-- THE DATA --

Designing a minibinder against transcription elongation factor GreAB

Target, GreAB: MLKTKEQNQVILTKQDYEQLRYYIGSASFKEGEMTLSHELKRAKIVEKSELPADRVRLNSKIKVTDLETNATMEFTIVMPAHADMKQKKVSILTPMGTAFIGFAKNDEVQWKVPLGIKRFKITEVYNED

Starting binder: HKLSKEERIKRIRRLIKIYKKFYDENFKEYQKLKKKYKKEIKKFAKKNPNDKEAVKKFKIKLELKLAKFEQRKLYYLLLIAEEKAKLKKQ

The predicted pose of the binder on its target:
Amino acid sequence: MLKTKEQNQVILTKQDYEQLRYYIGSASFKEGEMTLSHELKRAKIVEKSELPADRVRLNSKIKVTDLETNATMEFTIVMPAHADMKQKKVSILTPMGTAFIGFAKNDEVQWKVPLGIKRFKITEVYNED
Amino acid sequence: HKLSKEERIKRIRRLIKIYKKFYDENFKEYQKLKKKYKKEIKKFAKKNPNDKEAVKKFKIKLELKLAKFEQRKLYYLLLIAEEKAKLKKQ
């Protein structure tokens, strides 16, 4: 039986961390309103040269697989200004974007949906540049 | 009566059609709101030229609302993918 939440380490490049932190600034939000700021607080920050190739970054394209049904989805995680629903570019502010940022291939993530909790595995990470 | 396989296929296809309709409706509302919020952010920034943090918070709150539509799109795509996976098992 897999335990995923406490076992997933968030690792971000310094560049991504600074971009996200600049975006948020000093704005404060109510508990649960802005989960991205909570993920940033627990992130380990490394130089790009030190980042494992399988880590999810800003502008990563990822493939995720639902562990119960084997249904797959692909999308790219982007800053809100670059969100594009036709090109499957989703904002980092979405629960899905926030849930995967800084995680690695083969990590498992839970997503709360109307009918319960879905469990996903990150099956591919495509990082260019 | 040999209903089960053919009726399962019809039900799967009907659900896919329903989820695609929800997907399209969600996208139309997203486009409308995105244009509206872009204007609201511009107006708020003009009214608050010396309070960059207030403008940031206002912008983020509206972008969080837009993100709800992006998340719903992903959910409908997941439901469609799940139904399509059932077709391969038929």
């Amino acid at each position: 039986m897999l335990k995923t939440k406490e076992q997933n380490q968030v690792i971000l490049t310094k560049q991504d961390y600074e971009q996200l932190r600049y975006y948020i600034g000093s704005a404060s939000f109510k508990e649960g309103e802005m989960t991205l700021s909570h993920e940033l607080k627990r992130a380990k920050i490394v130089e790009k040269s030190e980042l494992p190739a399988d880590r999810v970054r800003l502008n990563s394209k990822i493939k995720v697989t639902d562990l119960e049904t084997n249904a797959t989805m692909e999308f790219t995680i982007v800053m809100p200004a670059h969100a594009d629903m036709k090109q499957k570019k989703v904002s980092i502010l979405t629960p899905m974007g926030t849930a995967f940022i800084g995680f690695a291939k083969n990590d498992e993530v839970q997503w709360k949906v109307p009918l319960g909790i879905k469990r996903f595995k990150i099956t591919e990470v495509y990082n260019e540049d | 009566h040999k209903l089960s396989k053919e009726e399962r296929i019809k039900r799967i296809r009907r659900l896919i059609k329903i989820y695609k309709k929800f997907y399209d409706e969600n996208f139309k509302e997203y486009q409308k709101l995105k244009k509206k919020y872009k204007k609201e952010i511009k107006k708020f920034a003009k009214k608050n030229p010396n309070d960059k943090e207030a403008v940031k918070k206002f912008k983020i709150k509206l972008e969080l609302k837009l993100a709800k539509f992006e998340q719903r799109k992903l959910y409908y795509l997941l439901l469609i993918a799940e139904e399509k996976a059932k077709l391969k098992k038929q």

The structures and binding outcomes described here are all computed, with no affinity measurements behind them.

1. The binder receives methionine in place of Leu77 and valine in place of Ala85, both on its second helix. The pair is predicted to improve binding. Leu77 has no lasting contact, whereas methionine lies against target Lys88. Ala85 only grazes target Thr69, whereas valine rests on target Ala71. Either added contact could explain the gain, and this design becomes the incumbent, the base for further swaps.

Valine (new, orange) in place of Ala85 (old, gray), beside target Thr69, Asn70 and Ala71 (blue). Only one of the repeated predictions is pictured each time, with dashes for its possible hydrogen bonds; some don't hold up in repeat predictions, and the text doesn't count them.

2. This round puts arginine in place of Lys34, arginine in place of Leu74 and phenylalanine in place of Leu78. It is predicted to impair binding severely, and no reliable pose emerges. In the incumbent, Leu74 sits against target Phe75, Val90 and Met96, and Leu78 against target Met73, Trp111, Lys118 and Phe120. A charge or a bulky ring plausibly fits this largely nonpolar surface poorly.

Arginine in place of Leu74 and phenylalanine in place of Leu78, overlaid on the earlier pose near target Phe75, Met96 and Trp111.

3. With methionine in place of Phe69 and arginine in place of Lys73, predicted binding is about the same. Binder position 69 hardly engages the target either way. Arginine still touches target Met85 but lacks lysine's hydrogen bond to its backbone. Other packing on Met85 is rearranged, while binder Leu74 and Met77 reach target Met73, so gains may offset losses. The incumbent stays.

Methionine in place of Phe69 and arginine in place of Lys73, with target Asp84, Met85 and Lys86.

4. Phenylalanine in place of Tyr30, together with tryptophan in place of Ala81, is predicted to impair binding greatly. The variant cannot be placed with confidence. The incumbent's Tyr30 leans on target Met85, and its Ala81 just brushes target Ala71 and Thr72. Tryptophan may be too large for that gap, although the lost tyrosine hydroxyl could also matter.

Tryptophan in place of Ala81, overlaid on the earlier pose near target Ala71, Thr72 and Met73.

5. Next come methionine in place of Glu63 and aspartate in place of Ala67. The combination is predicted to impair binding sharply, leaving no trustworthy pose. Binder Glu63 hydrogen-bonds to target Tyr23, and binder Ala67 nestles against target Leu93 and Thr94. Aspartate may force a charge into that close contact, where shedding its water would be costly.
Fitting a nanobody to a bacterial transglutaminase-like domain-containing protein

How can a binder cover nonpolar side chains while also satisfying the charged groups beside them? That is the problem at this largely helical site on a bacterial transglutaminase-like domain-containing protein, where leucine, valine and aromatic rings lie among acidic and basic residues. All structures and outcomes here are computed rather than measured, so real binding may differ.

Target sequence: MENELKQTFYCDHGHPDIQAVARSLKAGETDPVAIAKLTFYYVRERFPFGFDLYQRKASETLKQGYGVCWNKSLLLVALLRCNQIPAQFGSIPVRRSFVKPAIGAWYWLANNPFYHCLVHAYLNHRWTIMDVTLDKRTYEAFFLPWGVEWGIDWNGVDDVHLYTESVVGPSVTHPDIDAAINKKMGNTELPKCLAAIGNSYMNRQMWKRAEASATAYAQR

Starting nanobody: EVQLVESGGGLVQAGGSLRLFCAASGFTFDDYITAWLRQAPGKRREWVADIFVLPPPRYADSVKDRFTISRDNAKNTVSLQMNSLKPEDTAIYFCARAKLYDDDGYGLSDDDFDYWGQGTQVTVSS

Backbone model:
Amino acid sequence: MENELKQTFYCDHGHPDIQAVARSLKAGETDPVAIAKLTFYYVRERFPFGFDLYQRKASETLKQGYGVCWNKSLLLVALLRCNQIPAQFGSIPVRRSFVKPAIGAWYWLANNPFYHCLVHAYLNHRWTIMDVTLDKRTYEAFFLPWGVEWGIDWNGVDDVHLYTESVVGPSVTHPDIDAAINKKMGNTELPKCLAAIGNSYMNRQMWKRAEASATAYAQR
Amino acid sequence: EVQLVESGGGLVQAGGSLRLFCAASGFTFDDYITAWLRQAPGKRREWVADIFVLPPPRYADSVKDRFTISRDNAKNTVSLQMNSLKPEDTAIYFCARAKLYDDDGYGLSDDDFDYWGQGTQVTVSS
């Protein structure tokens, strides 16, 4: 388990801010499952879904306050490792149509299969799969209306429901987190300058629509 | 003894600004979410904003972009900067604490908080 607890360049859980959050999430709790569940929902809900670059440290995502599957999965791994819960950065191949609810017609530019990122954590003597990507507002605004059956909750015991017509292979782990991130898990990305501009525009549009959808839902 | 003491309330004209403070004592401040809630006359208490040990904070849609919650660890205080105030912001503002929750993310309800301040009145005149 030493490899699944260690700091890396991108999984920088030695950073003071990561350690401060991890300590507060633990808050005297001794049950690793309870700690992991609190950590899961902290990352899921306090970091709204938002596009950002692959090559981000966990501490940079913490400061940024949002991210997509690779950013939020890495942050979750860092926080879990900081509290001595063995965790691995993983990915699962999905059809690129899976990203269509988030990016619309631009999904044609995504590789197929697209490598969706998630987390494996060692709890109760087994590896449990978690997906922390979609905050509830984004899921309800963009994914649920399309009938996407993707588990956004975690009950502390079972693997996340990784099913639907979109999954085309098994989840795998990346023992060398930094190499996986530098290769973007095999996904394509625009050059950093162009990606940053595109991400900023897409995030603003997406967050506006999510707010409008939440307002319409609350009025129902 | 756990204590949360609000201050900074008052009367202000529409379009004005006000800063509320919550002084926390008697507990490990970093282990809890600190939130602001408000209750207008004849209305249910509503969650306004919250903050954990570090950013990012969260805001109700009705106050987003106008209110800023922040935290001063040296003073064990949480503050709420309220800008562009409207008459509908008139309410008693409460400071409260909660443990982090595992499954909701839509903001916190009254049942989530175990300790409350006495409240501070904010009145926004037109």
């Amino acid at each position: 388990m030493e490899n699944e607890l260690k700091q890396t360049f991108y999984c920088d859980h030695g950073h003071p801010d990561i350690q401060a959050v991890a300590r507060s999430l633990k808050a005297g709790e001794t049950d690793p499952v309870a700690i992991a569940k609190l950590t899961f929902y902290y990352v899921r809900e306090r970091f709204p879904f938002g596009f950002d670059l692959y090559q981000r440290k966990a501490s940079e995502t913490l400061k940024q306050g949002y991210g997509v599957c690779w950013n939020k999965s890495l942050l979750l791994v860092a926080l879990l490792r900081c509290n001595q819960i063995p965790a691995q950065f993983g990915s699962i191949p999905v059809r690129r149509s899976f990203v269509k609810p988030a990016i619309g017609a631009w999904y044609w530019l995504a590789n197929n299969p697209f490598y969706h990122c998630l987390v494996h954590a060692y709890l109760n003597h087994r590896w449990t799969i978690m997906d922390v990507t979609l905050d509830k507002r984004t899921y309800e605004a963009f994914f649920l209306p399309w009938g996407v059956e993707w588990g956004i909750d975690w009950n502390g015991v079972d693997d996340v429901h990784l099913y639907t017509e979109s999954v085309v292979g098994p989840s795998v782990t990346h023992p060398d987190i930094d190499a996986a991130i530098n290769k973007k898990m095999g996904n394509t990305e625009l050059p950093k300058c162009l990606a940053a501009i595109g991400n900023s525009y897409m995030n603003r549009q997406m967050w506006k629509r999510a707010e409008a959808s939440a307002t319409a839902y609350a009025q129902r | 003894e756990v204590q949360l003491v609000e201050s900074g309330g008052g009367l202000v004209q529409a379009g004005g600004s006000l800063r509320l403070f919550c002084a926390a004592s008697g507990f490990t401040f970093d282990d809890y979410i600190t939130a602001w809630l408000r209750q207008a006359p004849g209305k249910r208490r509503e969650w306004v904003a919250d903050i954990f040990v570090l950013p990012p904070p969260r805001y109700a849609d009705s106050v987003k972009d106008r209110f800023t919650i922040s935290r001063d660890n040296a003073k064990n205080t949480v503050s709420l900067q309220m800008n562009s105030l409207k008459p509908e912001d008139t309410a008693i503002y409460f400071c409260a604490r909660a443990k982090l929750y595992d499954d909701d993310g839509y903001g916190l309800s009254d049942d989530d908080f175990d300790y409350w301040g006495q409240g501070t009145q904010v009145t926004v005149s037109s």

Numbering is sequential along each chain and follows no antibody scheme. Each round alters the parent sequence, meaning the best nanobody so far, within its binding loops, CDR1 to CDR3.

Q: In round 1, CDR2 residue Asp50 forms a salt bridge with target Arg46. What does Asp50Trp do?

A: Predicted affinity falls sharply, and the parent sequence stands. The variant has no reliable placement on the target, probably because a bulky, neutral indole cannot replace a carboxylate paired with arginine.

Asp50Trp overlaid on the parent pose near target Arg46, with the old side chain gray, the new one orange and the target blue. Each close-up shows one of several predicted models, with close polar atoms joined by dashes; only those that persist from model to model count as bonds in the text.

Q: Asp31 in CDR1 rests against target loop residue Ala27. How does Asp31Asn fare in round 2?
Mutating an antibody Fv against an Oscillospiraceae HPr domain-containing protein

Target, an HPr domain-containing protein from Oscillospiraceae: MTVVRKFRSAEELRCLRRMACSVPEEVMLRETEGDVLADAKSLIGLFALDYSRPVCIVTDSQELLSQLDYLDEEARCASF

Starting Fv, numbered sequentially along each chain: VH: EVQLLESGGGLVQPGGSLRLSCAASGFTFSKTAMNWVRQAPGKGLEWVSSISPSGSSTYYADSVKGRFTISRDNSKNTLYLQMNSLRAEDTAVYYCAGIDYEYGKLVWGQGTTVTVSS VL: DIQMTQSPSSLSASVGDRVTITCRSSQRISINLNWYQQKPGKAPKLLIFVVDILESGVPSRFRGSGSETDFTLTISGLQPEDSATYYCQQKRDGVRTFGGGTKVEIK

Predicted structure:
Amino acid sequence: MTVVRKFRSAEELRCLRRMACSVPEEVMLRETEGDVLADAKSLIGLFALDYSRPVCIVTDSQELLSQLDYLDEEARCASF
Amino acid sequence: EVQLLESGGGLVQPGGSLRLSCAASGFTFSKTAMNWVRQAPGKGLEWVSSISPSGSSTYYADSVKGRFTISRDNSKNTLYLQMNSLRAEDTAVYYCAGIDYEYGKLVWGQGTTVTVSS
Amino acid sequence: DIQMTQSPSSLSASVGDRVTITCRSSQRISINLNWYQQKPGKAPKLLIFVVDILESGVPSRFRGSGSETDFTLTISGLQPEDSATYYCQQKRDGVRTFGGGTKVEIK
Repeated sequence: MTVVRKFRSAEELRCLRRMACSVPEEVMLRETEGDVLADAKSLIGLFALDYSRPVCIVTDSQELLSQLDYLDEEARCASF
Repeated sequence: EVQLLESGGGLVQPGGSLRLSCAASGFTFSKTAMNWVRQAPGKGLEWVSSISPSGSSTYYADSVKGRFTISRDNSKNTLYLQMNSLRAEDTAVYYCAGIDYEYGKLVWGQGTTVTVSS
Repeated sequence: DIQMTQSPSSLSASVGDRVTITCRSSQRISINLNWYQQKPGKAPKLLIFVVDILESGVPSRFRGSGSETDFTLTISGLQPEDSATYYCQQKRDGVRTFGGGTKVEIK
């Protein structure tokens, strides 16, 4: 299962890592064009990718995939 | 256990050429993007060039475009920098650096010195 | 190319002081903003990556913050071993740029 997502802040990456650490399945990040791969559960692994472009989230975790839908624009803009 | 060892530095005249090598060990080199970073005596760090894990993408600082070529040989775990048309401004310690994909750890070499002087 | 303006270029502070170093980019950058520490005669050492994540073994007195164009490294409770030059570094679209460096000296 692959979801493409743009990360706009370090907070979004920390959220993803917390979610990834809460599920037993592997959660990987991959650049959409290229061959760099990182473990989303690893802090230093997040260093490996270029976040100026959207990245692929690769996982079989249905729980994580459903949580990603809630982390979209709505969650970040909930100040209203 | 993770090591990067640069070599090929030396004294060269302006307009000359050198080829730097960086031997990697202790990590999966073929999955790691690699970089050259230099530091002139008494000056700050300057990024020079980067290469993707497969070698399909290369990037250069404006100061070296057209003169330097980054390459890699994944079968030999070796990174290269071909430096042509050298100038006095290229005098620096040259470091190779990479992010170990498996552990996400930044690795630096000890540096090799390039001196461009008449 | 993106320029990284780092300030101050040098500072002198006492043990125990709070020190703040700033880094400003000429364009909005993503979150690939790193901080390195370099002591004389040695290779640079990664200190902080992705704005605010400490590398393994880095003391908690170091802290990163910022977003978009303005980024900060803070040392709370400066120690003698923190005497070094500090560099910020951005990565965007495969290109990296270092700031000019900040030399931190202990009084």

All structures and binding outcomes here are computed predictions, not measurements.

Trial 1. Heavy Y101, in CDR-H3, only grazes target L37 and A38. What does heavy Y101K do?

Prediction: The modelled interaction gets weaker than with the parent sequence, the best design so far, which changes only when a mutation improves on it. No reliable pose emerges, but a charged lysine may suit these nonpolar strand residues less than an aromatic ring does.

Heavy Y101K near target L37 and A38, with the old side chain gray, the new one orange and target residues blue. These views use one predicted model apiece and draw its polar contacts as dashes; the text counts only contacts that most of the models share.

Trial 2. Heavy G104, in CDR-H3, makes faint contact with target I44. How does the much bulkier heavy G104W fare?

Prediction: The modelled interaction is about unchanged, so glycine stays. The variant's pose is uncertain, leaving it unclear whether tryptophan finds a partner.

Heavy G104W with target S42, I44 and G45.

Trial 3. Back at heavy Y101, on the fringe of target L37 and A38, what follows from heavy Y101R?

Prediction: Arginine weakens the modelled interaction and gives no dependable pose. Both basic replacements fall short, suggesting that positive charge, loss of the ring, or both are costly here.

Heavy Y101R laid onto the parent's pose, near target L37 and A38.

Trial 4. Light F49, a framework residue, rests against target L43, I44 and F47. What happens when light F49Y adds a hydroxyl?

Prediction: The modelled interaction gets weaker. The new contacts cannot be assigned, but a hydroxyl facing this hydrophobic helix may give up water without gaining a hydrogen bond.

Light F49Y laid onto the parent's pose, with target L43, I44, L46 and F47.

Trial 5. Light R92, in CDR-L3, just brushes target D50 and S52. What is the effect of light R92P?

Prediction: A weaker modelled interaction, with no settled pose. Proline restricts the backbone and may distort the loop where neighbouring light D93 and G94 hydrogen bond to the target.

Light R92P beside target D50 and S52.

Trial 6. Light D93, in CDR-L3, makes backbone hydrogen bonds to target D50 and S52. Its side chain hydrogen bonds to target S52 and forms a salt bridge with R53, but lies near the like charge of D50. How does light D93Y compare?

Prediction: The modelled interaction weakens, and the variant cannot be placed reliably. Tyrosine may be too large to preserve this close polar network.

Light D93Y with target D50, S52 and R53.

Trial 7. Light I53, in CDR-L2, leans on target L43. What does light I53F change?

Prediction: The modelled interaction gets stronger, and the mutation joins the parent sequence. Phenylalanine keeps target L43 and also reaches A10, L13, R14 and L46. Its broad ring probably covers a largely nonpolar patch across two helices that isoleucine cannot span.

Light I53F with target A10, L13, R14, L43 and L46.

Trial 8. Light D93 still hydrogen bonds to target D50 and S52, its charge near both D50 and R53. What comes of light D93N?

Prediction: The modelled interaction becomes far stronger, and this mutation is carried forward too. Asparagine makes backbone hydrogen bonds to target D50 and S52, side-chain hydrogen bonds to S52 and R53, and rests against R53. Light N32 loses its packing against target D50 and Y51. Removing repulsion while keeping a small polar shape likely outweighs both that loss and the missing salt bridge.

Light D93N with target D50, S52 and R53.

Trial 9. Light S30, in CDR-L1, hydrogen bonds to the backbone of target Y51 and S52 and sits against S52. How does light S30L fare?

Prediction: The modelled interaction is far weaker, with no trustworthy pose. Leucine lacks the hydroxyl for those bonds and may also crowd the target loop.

-- PROBLEM --
Extract every line from the records above that contains the word "stronger".

-- COMPLETED TASK --
Prediction: The modelled interaction gets stronger, and the mutation joins the parent sequence. Phenylalanine keeps target L43 and also reaches A10, L13, R14 and L46. Its broad ring probably covers a largely nonpolar patch across two helices that isoleucine cannot span.
Prediction: The modelled interaction becomes far stronger, and this mutation is carried forward too. Asparagine makes backbone hydrogen bonds to target D50 and S52, side-chain hydrogen bonds to S52 and R53, and rests against R53. Light N32 loses its packing against target D50 and Y51. Removing repulsion while keeping a small polar shape likely outweighs both that loss and the missing salt bridge.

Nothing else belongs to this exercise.